▶ [To do]: I would like you to output every record below exactly, apart from the pictures.

▶ [Data shown]:
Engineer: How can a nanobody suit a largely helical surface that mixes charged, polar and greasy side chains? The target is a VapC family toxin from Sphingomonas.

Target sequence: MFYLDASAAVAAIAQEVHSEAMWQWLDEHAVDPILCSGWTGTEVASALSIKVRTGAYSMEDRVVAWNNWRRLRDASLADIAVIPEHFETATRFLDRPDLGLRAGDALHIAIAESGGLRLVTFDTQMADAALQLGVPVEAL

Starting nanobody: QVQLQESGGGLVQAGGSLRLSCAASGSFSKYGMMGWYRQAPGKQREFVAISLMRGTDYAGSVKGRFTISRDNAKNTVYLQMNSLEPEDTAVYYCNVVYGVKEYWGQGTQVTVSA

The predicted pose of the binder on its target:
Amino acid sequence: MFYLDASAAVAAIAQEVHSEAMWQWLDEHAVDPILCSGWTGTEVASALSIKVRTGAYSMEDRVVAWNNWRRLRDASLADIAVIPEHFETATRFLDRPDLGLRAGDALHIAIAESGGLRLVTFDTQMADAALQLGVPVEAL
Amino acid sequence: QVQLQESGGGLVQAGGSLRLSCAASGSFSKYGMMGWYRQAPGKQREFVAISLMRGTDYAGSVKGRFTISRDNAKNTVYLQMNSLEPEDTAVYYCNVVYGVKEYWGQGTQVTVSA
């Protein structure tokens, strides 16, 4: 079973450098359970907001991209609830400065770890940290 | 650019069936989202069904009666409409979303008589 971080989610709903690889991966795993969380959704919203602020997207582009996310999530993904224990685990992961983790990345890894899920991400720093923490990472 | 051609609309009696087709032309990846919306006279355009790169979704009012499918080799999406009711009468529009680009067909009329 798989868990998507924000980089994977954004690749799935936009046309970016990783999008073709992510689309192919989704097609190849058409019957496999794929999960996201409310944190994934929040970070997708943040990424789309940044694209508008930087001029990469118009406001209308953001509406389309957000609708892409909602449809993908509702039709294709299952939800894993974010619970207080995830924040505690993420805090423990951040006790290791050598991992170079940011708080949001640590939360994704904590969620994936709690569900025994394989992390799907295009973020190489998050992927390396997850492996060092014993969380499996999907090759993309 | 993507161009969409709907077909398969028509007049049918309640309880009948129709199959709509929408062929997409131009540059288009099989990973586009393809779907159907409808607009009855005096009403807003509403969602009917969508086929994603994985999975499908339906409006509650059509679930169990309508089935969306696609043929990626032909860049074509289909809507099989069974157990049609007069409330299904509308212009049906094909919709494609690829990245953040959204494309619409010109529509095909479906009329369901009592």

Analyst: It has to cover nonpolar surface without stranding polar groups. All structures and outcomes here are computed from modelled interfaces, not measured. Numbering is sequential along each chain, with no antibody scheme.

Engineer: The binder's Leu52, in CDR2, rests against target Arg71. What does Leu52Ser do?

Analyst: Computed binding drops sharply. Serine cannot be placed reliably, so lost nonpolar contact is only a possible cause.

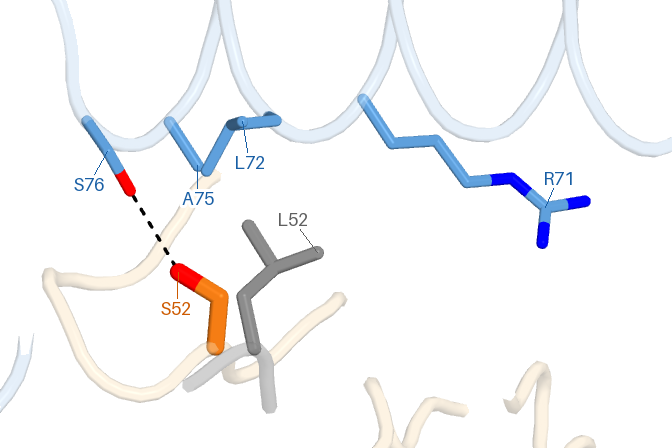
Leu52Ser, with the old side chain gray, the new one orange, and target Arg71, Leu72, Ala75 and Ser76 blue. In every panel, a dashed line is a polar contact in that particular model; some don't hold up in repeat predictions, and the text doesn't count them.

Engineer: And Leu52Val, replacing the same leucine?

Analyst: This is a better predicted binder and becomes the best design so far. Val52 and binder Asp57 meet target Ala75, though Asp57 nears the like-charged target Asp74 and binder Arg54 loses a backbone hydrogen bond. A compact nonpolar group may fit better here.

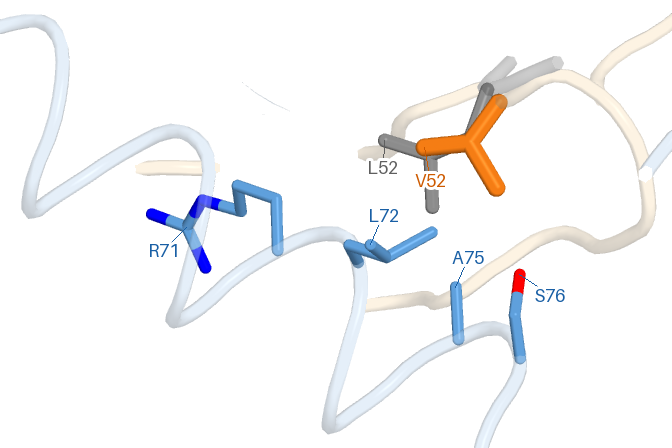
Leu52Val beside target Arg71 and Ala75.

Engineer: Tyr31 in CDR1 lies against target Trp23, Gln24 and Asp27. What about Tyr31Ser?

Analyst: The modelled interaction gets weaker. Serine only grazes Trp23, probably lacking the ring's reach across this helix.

▶ [Written answer]:
Engineer: How can a nanobody suit a largely helical surface that mixes charged, polar and greasy side chains? The target is a VapC family toxin from Sphingomonas.

Target sequence: MFYLDASAAVAAIAQEVHSEAMWQWLDEHAVDPILCSGWTGTEVASALSIKVRTGAYSMEDRVVAWNNWRRLRDASLADIAVIPEHFETATRFLDRPDLGLRAGDALHIAIAESGGLRLVTFDTQMADAALQLGVPVEAL

Starting nanobody: QVQLQESGGGLVQAGGSLRLSCAASGSFSKYGMMGWYRQAPGKQREFVAISLMRGTDYAGSVKGRFTISRDNAKNTVYLQMNSLEPEDTAVYYCNVVYGVKEYWGQGTQVTVSA

The predicted pose of the binder on its target:
Amino acid sequence: MFYLDASAAVAAIAQEVHSEAMWQWLDEHAVDPILCSGWTGTEVASALSIKVRTGAYSMEDRVVAWNNWRRLRDASLADIAVIPEHFETATRFLDRPDLGLRAGDALHIAIAESGGLRLVTFDTQMADAALQLGVPVEAL
Amino acid sequence: QVQLQESGGGLVQAGGSLRLSCAASGSFSKYGMMGWYRQAPGKQREFVAISLMRGTDYAGSVKGRFTISRDNAKNTVYLQMNSLEPEDTAVYYCNVVYGVKEYWGQGTQVTVSA
């Protein structure tokens, strides 16, 4: 079973450098359970907001991209609830400065770890940290 | 650019069936989202069904009666409409979303008589 971080989610709903690889991966795993969380959704919203602020997207582009996310999530993904224990685990992961983790990345890894899920991400720093923490990472 | 051609609309009696087709032309990846919306006279355009790169979704009012499918080799999406009711009468529009680009067909009329 798989868990998507924000980089994977954004690749799935936009046309970016990783999008073709992510689309192919989704097609190849058409019957496999794929999960996201409310944190994934929040970070997708943040990424789309940044694209508008930087001029990469118009406001209308953001509406389309957000609708892409909602449809993908509702039709294709299952939800894993974010619970207080995830924040505690993420805090423990951040006790290791050598991992170079940011708080949001640590939360994704904590969620994936709690569900025994394989992390799907295009973020190489998050992927390396997850492996060092014993969380499996999907090759993309 | 993507161009969409709907077909398969028509007049049918309640309880009948129709199959709509929408062929997409131009540059288009099989990973586009393809779907159907409808607009009855005096009403807003509403969602009917969508086929994603994985999975499908339906409006509650059509679930169990309508089935969306696609043929990626032909860049074509289909809507099989069974157990049609007069409330299904509308212009049906094909919709494609690829990245953040959204494309619409010109529509095909479906009329369901009592």

Analyst: It has to cover nonpolar surface without stranding polar groups. All structures and outcomes here are computed from modelled interfaces, not measured. Numbering is sequential along each chain, with no antibody scheme.

Engineer: The binder's Leu52, in CDR2, rests against target Arg71. What does Leu52Ser do?

Analyst: Computed binding drops sharply. Serine cannot be placed reliably, so lost nonpolar contact is only a possible cause.

Leu52Ser, with the old side chain gray, the new one orange, and target Arg71, Leu72, Ala75 and Ser76 blue. In every panel, a dashed line is a polar contact in that particular model; some don't hold up in repeat predictions, and the text doesn't count them.

Engineer: And Leu52Val, replacing the same leucine?

Analyst: This is a better predicted binder and becomes the best design so far. Val52 and binder Asp57 meet target Ala75, though Asp57 nears the like-charged target Asp74 and binder Arg54 loses a backbone hydrogen bond. A compact nonpolar group may fit better here.

Leu52Val beside target Arg71 and Ala75.

Engineer: Tyr31 in CDR1 lies against target Trp23, Gln24 and Asp27. What about Tyr31Ser?

Analyst: The modelled interaction gets weaker. Serine only grazes Trp23, probably lacking the ring's reach across this helix.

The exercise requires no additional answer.